From left to right: John Devoy, Charles Underwood O'Connell, Henry (Harry) Mullady, Jeremiah O'Donovan Rossa, and John McClure.

Henry (Harry) Mullady (a.k.a. Henry Shaw) was a Fenian activist. He was part of The Cuba Five who were exiled from the U.K. in 1871.

==History==
He was arrested at the Ware in Dublin County, about 15 miles from Drogheda, on 7 March 1867, with two others. He was in possession of a loaded revolver and a book of letters. He remained in custody until, in February 1868, along with Ricard O'Sullivan Burke [a.k.a. George Berry, Edward C. Winslow and Wallace] and Joseph Theobald Casey (two Fenians accused of involvement in the escape of Thomas Kelly and Timothy Deasy during which a policeman was killed) he was indicted at Warwick Spring Assizes under the name he gave, 'Henry Shaw'. He was reported as being a twenty-six-year-old carpenter, an active Fenian and being able to read and write with difficulty [his surname was also variously recorded as Millady, Maleady, Mullidy and Mullida (see image)]. He was with Burke at the purchases of hundreds of rifles, pistols, revolvers and millions of percussion caps and other paraphernalia in Birmingham in 1865, with Burke and Casey in their preparations in Liverpool in 1866 and at several meetings where Fenian plans were made to raid the arsenal at Chester Castle on 11 February 1867. He had been engaged passing messages and as directed by the group's leaders.

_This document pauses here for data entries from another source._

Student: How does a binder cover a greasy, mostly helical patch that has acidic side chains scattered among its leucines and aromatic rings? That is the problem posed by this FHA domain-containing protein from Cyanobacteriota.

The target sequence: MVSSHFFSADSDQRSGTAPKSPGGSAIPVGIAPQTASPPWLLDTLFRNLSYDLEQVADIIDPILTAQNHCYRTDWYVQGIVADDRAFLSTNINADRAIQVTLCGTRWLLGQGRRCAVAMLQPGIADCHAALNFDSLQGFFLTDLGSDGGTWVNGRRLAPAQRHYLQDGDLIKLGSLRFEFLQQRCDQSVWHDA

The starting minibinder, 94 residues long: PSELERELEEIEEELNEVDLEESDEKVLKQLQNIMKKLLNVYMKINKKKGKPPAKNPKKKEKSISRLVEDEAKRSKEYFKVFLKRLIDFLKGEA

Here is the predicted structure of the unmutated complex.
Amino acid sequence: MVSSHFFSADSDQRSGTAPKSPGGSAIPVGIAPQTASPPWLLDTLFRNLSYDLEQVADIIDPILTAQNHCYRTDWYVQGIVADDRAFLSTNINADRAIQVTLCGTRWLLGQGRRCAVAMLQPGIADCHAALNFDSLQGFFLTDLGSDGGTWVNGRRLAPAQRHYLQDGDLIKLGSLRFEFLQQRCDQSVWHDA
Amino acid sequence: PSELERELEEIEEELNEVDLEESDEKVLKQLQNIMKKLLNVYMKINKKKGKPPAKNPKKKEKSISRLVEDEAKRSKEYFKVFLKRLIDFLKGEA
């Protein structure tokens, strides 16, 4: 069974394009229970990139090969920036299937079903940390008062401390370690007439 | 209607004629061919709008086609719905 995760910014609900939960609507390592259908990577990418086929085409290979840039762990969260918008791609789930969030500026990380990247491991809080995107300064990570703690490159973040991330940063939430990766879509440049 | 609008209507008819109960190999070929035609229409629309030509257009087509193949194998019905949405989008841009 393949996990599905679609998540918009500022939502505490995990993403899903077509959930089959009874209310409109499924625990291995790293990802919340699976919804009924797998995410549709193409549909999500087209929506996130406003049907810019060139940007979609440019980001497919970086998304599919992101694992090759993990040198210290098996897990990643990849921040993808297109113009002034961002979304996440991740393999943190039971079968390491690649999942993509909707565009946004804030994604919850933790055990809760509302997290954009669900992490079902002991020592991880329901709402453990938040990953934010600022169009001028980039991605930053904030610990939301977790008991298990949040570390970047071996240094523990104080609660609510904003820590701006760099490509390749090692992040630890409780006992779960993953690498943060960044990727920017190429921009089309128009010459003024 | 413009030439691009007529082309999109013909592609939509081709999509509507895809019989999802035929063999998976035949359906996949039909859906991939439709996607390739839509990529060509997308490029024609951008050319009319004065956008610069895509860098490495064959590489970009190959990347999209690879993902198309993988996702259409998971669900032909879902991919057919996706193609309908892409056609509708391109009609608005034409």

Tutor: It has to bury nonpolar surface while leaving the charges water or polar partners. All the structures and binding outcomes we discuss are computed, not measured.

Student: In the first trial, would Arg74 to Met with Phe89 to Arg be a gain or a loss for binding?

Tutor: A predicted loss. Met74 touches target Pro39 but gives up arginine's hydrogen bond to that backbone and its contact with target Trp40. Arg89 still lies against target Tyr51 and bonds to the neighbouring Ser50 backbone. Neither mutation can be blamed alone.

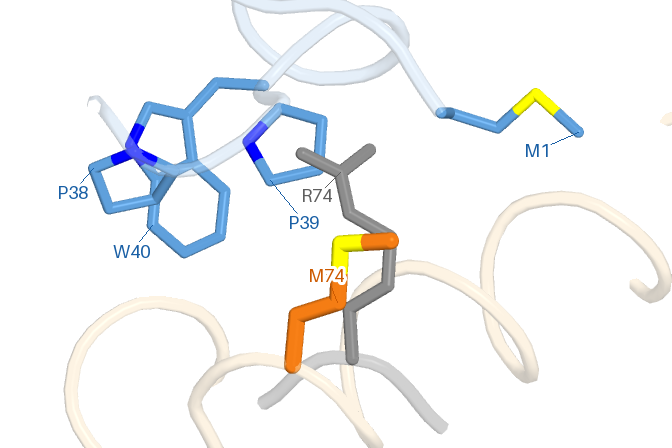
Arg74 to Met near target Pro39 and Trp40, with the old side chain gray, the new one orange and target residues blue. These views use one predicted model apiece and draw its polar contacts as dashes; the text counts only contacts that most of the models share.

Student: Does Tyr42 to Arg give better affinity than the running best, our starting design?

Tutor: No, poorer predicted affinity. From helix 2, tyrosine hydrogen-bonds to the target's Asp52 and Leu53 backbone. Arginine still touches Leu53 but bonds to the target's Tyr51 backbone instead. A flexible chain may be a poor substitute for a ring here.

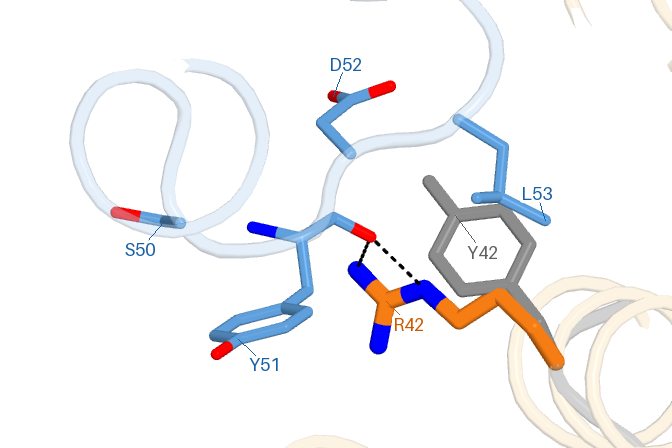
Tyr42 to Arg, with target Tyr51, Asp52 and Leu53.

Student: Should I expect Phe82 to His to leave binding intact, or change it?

The trial of Burke, Casey and Mullady [as 'Shaw'] at the Old Bailey was under the charge of treason-felony. Casey was acquitted, Burke sentenced to 15 years' penal servitude and Mullady, sentenced to seven years'. A general amnesty was announced at the beginning of January 1871. Mullady was released from prison on 7 January with conditions: he and four others chose the option of exile to the US. The group left Liverpool aboard the steamship Cuba. Upon the ship's arrival on 19 January, they were overwhelmed by a throng of Fenians (Thomas Kelly was secretary to the Fenian Brotherhood making the welcome) and some representatives of the U.S. Government, each in competition to receive them. Jeremiah O'Donovan Rossa read out a letter thanking all but announcing they would stay aboard for the night. Mullady's name, as Henry S. Mullady, was appended to the letter thus. The exiles became known as the Cuba Five. A collection had been made for them to start a new life, and the following day they were paraded along Broadway with an accompaniment of the 69th Infantry Regiment (the 'Irish Brigade').